*Your instructions*. Take each line of the records below that contains the string "carried" and copy it.

(Source records)
%%

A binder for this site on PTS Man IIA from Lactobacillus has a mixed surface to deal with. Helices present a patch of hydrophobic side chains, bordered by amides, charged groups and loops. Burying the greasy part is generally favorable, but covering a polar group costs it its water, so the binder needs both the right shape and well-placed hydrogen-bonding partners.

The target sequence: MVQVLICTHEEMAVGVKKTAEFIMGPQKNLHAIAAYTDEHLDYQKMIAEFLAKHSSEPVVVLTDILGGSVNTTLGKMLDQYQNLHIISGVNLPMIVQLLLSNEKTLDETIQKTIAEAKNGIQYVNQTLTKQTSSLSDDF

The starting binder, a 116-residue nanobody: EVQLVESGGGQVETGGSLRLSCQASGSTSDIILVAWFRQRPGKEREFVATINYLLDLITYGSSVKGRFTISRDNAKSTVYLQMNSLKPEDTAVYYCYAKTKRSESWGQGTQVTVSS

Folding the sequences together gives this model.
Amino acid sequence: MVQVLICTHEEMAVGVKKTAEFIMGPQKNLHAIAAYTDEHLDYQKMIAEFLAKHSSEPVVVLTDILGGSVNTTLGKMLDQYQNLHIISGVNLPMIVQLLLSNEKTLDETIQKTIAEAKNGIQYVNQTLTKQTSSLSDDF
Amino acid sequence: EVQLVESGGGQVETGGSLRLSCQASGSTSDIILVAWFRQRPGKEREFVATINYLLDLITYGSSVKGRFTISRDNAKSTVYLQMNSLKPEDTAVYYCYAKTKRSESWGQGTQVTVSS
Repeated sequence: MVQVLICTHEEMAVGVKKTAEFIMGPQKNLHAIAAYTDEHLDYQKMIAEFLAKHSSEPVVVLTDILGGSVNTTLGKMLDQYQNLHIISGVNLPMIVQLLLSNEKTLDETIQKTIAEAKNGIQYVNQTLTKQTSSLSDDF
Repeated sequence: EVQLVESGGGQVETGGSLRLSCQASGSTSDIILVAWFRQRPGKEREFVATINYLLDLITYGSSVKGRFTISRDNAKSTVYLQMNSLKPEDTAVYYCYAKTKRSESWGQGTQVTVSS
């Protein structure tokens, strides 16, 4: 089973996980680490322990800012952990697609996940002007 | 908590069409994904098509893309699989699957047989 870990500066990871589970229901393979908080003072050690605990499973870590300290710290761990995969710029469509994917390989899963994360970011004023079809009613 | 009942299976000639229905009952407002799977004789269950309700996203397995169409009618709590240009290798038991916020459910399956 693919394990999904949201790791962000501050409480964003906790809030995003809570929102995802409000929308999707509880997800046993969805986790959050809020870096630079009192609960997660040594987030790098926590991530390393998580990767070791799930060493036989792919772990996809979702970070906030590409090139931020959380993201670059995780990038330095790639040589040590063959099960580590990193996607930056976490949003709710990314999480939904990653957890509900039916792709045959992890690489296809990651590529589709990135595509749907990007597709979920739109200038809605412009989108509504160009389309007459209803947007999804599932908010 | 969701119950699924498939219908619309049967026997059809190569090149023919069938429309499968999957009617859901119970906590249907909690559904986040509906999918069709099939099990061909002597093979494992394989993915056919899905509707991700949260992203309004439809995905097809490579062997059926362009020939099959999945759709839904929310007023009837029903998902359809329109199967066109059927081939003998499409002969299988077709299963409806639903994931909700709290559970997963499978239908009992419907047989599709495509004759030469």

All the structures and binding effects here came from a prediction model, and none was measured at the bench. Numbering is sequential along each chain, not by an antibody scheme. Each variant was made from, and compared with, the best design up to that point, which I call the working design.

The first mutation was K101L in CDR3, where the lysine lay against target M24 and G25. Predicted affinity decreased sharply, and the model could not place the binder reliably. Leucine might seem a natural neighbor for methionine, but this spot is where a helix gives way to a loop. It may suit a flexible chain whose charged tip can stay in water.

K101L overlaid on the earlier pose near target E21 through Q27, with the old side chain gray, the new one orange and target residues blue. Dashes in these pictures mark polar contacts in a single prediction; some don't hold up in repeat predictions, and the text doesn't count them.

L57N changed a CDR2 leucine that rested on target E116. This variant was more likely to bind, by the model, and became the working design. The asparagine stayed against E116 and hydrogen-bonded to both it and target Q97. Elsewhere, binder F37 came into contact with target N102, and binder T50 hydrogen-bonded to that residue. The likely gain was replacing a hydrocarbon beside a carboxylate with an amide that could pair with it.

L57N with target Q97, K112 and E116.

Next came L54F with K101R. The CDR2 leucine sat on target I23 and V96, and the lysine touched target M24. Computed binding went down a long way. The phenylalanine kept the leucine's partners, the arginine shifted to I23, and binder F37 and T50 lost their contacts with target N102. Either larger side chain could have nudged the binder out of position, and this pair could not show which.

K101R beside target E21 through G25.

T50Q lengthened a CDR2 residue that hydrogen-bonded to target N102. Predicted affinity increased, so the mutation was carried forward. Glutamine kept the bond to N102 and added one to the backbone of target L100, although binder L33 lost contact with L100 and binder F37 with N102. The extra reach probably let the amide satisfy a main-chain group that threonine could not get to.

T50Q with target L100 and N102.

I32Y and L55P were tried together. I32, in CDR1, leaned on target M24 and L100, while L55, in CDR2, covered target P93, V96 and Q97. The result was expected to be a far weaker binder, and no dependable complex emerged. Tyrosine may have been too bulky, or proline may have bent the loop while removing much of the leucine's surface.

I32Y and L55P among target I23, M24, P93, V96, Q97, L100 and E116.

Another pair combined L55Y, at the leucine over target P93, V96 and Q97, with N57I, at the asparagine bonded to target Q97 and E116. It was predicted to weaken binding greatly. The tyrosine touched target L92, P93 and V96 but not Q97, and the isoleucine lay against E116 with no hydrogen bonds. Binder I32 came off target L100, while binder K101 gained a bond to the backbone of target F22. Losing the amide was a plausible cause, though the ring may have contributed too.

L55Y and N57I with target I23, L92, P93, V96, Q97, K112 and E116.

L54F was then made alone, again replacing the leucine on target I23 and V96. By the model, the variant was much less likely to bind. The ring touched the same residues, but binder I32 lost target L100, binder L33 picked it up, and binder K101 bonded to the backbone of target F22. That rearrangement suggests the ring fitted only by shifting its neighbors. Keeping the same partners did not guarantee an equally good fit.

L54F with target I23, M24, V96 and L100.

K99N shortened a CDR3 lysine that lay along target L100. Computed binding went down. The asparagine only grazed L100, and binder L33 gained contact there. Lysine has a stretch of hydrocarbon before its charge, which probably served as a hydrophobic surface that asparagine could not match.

%%
%%

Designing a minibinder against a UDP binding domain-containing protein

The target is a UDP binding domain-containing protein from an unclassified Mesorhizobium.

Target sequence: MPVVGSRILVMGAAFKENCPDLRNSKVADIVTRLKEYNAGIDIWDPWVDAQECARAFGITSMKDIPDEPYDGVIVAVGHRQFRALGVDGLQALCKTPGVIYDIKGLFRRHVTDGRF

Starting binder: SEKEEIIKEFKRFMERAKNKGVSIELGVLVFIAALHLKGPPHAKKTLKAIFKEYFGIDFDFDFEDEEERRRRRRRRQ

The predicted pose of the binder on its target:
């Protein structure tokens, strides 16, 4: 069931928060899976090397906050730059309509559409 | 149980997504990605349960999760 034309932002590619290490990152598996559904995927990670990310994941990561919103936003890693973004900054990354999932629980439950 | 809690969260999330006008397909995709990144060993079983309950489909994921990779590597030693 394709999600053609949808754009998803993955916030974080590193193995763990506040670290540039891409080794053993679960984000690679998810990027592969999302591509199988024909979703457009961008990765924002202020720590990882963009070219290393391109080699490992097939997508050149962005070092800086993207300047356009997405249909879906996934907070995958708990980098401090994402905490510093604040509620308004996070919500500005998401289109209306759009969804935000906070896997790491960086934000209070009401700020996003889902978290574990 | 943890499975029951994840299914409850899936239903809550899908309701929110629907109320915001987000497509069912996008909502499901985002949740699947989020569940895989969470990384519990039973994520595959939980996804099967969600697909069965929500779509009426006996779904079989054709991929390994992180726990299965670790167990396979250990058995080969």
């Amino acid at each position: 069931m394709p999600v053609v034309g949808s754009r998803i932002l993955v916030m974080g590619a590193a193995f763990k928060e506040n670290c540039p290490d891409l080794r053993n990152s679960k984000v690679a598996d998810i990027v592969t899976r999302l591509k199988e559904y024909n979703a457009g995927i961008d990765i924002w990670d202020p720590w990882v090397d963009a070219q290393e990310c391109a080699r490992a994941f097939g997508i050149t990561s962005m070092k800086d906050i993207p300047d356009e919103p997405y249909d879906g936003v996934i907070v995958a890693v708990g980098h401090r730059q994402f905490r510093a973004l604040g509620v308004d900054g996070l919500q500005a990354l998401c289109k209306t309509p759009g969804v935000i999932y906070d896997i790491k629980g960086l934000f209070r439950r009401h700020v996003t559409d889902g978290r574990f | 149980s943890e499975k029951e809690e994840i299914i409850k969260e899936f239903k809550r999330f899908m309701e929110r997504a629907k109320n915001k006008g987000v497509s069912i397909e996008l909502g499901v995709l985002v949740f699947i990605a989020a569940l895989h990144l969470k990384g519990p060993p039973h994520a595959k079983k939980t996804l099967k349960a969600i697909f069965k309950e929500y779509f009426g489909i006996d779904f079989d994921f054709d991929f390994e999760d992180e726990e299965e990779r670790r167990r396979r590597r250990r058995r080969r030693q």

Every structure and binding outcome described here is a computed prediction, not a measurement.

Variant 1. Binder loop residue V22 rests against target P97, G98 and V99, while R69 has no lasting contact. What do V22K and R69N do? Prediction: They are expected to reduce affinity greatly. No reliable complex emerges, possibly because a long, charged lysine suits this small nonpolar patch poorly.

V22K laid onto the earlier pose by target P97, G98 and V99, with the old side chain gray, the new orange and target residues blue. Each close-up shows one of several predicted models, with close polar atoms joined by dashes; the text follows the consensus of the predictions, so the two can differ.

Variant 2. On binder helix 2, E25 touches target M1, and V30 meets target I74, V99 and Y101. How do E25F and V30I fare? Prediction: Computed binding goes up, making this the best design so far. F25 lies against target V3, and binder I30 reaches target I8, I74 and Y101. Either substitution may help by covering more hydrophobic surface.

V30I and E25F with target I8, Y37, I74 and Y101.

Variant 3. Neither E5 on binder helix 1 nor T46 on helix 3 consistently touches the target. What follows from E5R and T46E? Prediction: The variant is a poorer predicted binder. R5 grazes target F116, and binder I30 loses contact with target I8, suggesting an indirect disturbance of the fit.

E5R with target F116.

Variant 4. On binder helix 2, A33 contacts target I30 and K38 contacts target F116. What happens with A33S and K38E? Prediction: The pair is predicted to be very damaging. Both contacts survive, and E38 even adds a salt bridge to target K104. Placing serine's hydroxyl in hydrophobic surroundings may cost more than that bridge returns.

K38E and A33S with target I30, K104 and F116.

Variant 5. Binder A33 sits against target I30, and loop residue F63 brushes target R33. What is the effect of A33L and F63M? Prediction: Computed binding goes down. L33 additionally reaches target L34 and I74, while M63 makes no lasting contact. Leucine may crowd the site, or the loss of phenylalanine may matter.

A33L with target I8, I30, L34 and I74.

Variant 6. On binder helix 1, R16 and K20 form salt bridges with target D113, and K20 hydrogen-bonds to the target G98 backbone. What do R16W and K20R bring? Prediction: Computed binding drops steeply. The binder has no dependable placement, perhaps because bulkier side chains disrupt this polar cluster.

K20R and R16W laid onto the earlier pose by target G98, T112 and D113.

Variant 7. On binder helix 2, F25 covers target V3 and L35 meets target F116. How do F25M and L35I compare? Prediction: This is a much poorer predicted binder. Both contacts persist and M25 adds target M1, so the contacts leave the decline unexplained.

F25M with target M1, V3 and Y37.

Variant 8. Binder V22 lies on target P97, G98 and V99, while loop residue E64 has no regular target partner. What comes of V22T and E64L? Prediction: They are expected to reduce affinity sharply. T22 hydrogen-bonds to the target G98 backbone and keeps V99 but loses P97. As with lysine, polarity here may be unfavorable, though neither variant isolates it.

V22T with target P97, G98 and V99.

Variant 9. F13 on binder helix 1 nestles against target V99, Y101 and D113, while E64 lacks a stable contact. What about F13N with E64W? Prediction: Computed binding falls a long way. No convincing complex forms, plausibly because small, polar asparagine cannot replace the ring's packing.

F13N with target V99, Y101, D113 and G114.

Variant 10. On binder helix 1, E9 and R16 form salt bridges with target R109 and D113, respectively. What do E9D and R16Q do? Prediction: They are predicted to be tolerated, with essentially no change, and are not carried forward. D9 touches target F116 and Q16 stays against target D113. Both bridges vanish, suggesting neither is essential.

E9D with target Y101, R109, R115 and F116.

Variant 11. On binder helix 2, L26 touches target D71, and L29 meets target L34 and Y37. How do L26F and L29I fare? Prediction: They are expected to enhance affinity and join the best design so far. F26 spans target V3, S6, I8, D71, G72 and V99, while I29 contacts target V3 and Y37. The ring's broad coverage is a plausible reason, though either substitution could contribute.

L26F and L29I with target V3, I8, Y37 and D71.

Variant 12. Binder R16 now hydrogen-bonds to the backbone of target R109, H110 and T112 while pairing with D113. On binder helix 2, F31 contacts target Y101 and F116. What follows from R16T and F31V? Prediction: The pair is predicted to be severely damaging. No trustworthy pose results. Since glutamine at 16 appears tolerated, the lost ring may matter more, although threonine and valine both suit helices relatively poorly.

%%

*Your response*.
T50Q lengthened a CDR2 residue that hydrogen-bonded to target N102. Predicted affinity increased, so the mutation was carried forward. Glutamine kept the bond to N102 and added one to the backbone of target L100, although binder L33 lost contact with L100 and binder F37 with N102. The extra reach probably let the amide satisfy a main-chain group that threonine could not get to.
Variant 10. On binder helix 1, E9 and R16 form salt bridges with target R109 and D113, respectively. What do E9D and R16Q do? Prediction: They are predicted to be tolerated, with essentially no change, and are not carried forward. D9 touches target F116 and Q16 stays against target D113. Both bridges vanish, suggesting neither is essential.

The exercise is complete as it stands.